--- What is needed ---
Print back every record below, exactly as it stands.

═════ The input

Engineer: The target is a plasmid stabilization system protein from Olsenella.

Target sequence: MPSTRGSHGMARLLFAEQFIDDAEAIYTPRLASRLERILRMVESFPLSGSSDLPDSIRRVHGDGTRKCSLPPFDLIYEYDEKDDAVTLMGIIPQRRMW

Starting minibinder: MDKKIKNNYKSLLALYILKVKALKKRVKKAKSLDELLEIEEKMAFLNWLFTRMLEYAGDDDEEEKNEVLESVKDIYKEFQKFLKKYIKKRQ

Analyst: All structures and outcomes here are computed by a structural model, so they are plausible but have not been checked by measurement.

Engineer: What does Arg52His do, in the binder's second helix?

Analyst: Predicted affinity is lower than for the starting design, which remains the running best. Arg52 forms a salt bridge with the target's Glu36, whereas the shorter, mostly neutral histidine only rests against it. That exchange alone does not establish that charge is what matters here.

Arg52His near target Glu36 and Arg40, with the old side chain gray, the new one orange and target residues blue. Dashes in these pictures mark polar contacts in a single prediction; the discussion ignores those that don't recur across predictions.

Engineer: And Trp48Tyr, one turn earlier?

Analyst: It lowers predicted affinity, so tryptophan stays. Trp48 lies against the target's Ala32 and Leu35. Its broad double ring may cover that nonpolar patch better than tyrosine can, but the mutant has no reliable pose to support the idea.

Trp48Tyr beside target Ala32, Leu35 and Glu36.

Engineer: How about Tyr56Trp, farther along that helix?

══════════

--- Task solution ---
Engineer: The target is a plasmid stabilization system protein from Olsenella.

Target sequence: MPSTRGSHGMARLLFAEQFIDDAEAIYTPRLASRLERILRMVESFPLSGSSDLPDSIRRVHGDGTRKCSLPPFDLIYEYDEKDDAVTLMGIIPQRRMW

Starting minibinder: MDKKIKNNYKSLLALYILKVKALKKRVKKAKSLDELLEIEEKMAFLNWLFTRMLEYAGDDDEEEKNEVLESVKDIYKEFQKFLKKYIKKRQ

Analyst: All structures and outcomes here are computed by a structural model, so they are plausible but have not been checked by measurement.

Engineer: What does Arg52His do, in the binder's second helix?

Analyst: Predicted affinity is lower than for the starting design, which remains the running best. Arg52 forms a salt bridge with the target's Glu36, whereas the shorter, mostly neutral histidine only rests against it. That exchange alone does not establish that charge is what matters here.

Arg52His near target Glu36 and Arg40, with the old side chain gray, the new one orange and target residues blue. Dashes in these pictures mark polar contacts in a single prediction; the discussion ignores those that don't recur across predictions.

Engineer: And Trp48Tyr, one turn earlier?

Analyst: It lowers predicted affinity, so tryptophan stays. Trp48 lies against the target's Ala32 and Leu35. Its broad double ring may cover that nonpolar patch better than tyrosine can, but the mutant has no reliable pose to support the idea.

Trp48Tyr beside target Ala32, Leu35 and Glu36.

Engineer: How about Tyr56Trp, farther along that helix?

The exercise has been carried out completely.